August 11, 2017 — In Malin Pinsky’s lab, they keep the unicorn blood in the fridge. It sits alongside dozens of small, white boxes, each containing a snippet of fin or other tissue from the clownfish and summer flounder that, together, may help Pinsky and his colleagues determine the answer to a critical question about the world’s changing oceans. In fact, the unicorn blood—so dubbed by lab manager Michelle Stuart because, Pinsky explains, “it’s expensive and it works magic”—is actually a stew of enzymes used to purify DNA from those fish samples.
The DNA helps Pinsky and his team at Rutgers University in New Brunswick track the movement of fish species over time. What they are finding is likely to have major implications for the commercial and recreational fishing industries in New Jersey and around the world.
For decades, scientists have observed a northward shift in the ranges of many land-based animals in response to a warming climate, among them birds and butterflies. In addition, some mountain-dwelling species, like the pika, a cousin of the rabbit native to the Western United States, have moved to higher altitudes, chasing the cooler temperatures to which they have adapted over millions of years of evolution. Among these observations are scattered reports of the same thing happening in warming ocean waters.
As a marine biologist, Pinsky had read the reports. Concerned about how widespread the changes might be, he and his colleagues ran the first stage of an ongoing research project from 2011 to 2013. The results were startling. “Not only are many species of marine animals, from cod to flounder to lobster, moving to new locations,” says Pinsky, “but it’s happening very rapidly, and it’s affecting a wide range of fisheries, both commercial and recreational.”
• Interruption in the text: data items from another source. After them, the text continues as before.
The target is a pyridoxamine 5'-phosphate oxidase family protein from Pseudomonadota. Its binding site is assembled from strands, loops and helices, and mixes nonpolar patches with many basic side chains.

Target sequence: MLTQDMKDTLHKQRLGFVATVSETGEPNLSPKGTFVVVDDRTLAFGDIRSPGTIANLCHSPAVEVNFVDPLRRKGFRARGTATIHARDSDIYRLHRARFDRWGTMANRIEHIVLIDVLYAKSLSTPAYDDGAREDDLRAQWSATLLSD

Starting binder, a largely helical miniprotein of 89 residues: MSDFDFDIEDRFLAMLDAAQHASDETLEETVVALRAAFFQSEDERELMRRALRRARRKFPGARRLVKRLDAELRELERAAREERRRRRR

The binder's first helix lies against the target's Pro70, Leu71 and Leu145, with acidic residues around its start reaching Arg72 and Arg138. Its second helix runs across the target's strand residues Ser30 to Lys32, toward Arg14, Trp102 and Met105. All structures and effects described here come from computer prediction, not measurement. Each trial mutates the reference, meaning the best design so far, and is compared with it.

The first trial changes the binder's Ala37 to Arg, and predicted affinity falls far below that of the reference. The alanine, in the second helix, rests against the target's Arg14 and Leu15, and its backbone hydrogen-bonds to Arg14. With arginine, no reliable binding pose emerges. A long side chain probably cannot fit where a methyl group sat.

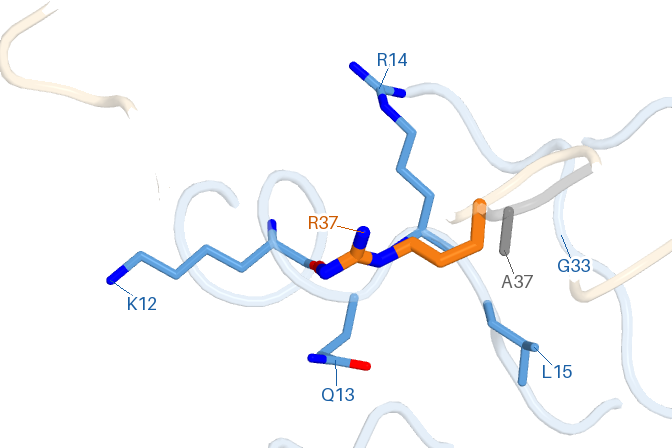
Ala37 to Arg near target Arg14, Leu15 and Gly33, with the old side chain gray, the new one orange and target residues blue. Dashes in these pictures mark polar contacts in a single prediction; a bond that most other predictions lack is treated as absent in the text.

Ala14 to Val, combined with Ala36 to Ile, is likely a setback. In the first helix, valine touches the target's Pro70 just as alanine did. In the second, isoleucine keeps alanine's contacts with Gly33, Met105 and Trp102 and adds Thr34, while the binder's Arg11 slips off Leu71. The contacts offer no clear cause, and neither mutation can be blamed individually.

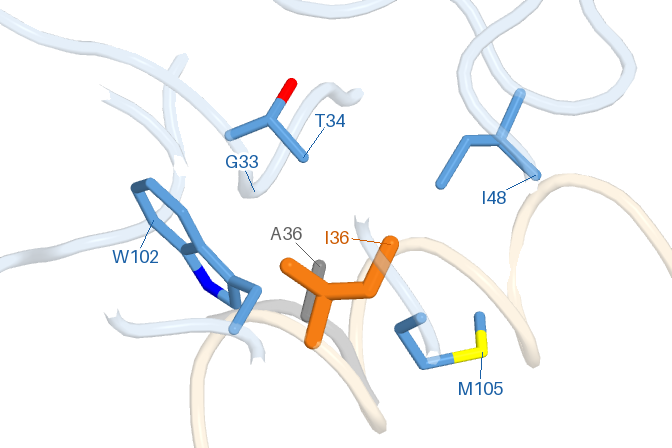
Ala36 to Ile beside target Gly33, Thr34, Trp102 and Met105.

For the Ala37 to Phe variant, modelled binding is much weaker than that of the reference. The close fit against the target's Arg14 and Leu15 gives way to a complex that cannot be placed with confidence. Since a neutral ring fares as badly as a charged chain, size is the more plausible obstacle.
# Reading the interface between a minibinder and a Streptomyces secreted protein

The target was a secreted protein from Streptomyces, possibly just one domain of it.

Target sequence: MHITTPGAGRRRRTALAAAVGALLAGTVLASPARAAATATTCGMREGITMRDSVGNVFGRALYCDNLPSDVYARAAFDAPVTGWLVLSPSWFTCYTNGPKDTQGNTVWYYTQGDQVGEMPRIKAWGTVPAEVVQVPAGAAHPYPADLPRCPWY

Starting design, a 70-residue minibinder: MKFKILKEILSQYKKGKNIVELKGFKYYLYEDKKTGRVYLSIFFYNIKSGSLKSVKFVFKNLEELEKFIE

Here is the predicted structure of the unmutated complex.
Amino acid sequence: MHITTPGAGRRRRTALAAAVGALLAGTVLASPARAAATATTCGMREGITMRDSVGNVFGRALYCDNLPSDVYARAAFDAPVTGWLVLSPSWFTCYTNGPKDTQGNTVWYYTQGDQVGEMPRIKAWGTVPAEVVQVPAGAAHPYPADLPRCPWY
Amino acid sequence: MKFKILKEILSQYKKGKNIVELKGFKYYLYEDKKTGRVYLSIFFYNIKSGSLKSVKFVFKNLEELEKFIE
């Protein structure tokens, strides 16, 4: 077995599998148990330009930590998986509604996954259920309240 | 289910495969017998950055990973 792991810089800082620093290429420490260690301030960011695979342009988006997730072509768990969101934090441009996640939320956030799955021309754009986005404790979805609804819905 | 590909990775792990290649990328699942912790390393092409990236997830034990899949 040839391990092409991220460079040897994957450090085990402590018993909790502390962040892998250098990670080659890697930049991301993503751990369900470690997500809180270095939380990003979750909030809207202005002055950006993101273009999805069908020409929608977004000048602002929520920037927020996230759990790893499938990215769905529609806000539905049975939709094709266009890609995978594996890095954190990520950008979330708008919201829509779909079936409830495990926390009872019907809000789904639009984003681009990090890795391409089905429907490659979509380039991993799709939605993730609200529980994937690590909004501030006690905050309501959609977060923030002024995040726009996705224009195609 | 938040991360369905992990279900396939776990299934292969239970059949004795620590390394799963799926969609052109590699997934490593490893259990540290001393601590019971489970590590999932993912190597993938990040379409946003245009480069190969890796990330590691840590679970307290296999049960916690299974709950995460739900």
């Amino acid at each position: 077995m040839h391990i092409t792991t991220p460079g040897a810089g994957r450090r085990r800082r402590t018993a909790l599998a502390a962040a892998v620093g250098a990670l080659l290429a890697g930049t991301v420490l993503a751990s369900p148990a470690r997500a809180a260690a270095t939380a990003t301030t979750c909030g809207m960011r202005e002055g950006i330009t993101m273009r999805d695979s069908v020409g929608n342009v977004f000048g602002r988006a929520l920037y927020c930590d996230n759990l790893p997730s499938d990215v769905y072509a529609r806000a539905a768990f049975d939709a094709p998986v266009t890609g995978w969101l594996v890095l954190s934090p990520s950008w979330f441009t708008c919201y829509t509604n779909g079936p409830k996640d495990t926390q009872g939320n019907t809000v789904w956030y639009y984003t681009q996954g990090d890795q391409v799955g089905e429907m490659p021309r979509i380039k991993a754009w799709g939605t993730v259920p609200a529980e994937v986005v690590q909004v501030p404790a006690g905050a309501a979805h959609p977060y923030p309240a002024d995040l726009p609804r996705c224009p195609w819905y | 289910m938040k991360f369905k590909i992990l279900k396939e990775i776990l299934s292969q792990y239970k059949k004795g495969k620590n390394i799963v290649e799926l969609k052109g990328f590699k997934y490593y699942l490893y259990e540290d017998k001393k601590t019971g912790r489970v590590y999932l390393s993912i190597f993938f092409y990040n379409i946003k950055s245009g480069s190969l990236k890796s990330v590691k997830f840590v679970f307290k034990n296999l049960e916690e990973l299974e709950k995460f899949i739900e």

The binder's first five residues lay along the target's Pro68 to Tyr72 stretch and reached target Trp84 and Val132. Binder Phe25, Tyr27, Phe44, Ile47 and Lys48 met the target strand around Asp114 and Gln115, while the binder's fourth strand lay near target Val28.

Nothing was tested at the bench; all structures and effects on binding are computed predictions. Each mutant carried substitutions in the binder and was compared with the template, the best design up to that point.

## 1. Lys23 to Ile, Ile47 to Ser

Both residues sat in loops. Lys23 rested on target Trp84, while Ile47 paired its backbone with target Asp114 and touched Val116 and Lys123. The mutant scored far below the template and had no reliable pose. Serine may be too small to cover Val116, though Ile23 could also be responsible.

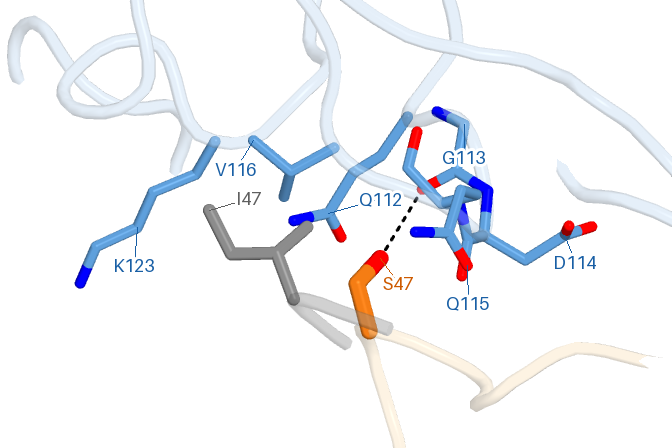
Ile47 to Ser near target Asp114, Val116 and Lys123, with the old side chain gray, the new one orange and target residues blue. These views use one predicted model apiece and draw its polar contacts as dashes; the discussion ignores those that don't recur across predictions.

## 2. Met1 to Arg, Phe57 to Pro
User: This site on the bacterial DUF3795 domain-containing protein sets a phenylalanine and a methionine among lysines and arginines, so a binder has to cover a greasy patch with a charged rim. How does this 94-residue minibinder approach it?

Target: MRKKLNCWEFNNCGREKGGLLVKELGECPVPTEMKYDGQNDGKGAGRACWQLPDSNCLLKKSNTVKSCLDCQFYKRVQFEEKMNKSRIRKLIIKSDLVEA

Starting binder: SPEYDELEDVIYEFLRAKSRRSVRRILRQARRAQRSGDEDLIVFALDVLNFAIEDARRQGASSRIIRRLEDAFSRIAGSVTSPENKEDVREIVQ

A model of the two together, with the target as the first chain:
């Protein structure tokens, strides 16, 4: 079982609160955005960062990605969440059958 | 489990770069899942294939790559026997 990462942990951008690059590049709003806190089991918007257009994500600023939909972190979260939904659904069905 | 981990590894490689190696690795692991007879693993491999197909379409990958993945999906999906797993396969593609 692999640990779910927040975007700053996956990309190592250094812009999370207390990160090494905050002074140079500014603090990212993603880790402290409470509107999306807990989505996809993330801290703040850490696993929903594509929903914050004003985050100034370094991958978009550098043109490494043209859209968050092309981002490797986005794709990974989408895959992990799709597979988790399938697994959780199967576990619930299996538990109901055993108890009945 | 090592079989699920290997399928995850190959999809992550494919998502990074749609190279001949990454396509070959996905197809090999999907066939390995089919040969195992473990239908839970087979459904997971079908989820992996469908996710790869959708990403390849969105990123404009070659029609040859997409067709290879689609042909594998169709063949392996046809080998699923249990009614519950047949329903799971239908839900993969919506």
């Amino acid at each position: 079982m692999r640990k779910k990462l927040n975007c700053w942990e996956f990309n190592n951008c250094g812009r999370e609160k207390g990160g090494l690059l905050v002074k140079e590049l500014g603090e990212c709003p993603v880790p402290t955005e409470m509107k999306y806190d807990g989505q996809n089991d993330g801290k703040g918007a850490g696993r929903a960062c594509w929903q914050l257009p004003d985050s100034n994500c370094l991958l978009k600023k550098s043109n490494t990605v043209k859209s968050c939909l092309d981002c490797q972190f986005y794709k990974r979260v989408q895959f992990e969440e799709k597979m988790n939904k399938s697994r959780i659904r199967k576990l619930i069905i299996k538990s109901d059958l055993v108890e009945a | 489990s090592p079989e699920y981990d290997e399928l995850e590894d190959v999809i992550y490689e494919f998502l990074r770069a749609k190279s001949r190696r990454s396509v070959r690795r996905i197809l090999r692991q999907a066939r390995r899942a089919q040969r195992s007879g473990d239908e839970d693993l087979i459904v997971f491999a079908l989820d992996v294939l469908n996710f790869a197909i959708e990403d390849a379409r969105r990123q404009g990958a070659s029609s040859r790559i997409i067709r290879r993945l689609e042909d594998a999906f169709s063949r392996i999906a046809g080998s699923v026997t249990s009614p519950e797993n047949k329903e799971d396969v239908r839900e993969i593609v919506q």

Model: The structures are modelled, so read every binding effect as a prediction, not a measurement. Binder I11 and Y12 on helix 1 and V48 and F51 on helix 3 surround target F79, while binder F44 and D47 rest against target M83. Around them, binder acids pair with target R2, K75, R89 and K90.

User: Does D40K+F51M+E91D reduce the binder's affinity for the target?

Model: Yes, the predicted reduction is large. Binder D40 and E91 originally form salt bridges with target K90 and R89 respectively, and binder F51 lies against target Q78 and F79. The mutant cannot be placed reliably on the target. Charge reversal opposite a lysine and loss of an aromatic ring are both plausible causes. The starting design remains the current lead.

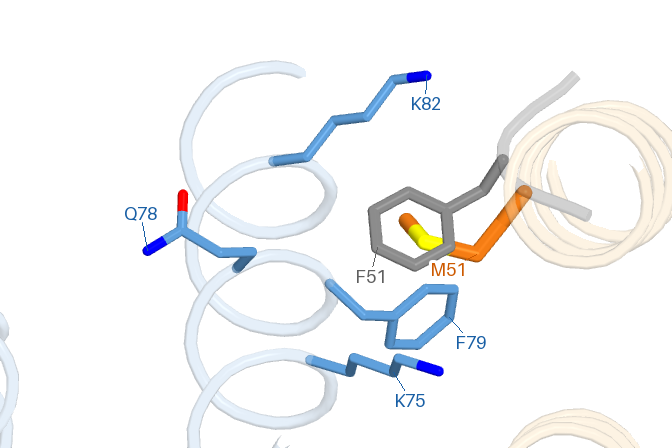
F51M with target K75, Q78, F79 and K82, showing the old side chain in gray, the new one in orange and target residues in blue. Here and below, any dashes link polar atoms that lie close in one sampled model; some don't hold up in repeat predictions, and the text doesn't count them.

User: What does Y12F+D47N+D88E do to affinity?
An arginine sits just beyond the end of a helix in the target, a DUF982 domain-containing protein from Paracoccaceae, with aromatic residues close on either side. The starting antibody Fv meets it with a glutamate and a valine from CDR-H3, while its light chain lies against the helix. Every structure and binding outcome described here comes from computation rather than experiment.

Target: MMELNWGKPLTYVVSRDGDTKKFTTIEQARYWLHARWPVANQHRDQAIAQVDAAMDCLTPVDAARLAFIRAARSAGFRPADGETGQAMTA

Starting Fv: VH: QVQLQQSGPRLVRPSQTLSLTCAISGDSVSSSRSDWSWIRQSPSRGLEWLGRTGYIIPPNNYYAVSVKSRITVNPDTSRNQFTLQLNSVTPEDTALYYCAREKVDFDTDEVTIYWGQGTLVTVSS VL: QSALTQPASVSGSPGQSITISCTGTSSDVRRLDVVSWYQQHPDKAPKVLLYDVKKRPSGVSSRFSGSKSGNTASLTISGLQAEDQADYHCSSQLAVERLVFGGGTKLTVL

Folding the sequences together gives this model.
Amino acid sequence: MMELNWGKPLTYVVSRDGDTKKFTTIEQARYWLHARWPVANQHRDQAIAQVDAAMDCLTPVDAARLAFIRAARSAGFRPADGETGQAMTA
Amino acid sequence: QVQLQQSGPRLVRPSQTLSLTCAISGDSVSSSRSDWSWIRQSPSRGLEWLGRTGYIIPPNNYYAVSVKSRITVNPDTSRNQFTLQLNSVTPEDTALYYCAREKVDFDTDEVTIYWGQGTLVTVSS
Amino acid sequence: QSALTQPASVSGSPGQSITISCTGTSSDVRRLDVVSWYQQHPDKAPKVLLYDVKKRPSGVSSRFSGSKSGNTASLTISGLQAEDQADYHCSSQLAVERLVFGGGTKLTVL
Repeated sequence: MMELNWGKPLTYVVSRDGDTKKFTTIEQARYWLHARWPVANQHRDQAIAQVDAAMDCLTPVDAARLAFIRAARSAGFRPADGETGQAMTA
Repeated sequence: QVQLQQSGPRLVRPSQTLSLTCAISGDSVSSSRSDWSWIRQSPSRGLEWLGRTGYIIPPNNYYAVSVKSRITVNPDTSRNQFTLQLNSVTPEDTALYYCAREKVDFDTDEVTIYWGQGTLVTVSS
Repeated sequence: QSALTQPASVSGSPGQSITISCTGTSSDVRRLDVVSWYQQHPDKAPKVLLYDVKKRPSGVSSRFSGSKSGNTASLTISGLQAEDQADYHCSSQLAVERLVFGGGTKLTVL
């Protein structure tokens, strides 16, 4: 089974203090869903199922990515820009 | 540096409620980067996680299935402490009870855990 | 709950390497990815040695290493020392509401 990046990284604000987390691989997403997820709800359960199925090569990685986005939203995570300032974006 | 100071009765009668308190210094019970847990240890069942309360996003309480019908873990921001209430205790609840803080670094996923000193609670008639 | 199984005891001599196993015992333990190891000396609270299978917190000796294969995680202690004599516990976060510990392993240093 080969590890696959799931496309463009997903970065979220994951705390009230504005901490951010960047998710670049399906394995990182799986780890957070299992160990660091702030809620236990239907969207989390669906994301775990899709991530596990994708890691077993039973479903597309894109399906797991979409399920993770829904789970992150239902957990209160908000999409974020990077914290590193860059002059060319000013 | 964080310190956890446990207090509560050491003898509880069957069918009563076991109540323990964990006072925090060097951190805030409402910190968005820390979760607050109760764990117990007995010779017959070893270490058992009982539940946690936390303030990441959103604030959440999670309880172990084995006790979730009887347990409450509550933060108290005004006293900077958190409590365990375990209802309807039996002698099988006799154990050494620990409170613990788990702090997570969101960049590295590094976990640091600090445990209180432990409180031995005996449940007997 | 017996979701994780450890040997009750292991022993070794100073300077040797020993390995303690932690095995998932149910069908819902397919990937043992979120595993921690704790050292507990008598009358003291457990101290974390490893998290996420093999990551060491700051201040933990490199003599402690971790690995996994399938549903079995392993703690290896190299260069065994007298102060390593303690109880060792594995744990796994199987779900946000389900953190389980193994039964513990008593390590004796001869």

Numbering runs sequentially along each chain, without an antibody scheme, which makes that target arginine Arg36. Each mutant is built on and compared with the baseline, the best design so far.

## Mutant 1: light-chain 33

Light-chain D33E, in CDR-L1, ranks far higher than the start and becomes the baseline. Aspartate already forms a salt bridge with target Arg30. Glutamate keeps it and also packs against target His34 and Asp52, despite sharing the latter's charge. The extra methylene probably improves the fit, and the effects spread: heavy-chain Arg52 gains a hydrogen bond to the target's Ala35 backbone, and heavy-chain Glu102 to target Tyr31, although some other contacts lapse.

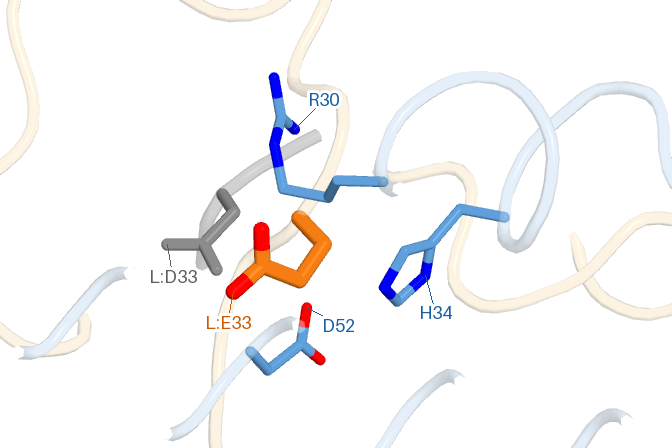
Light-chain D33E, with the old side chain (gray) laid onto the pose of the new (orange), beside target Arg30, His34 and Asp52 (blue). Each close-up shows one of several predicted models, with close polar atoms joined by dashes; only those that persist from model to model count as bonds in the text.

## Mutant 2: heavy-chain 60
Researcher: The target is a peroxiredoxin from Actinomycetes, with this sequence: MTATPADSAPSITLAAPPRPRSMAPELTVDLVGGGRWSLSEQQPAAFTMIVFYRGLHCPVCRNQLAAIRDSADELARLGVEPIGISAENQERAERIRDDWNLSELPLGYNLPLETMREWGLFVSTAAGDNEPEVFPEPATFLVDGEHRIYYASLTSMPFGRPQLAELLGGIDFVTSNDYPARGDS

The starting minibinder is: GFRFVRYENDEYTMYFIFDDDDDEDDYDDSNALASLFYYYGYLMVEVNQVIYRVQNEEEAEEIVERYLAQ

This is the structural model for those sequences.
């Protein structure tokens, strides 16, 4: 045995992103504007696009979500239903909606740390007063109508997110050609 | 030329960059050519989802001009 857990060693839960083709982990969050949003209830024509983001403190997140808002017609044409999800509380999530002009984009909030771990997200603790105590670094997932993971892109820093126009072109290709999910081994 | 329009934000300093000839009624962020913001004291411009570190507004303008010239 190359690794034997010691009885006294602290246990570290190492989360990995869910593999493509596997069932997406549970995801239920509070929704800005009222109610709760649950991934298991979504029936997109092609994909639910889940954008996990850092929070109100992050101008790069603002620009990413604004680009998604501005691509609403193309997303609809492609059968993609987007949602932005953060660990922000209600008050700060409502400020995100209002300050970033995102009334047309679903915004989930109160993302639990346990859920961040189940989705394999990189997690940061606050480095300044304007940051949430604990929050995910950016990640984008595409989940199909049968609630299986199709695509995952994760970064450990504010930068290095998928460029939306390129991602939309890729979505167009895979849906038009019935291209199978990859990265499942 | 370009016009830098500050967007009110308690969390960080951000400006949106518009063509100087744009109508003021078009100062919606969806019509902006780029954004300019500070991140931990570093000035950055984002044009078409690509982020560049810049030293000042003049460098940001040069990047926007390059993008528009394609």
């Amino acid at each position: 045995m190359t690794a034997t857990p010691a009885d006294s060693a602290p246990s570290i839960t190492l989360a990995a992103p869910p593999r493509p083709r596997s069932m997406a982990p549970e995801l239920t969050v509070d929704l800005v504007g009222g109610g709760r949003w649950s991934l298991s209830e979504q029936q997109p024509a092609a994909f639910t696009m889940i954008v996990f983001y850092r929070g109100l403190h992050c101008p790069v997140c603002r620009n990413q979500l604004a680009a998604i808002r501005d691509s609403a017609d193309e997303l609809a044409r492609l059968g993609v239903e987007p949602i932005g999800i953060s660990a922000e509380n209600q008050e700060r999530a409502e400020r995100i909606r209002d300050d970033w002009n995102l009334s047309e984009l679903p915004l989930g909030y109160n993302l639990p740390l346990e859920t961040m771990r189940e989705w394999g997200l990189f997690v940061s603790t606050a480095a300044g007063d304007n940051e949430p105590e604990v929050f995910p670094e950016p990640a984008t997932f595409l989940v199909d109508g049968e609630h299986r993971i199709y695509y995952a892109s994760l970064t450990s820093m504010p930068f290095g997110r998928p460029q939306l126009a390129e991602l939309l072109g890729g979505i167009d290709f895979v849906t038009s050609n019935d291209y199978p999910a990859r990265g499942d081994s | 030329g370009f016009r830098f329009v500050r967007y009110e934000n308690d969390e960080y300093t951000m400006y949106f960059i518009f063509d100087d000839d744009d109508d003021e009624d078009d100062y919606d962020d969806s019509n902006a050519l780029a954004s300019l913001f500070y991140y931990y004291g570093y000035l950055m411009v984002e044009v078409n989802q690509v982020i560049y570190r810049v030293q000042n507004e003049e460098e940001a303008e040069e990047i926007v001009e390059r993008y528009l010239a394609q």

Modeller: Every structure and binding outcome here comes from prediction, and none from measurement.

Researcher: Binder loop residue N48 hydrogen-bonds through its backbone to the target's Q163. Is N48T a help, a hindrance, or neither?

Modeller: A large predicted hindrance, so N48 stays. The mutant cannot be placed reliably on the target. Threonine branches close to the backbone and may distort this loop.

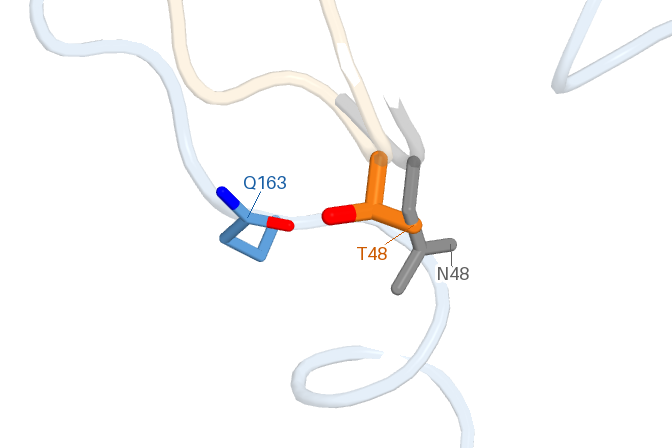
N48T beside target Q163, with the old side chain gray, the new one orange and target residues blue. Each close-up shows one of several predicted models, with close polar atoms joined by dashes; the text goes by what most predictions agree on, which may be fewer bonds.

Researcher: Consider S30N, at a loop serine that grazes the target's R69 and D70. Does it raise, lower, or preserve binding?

Analyzing data collected annually by the National Marine Fisheries Service and its partners, Pinsky’s lab launched the website OceanAdapt, which charts the changing ranges of a wide variety of marine species, regionally and nationally. The site’s graphs depict changes in latitude and sea depth. On a species-by-species basis, those changes are not particularly striking; it’s long been known that fish move around a lot from year to year. But when considering the marine life community as a whole, one observes an indisputable trend northward and downward (to greater depths).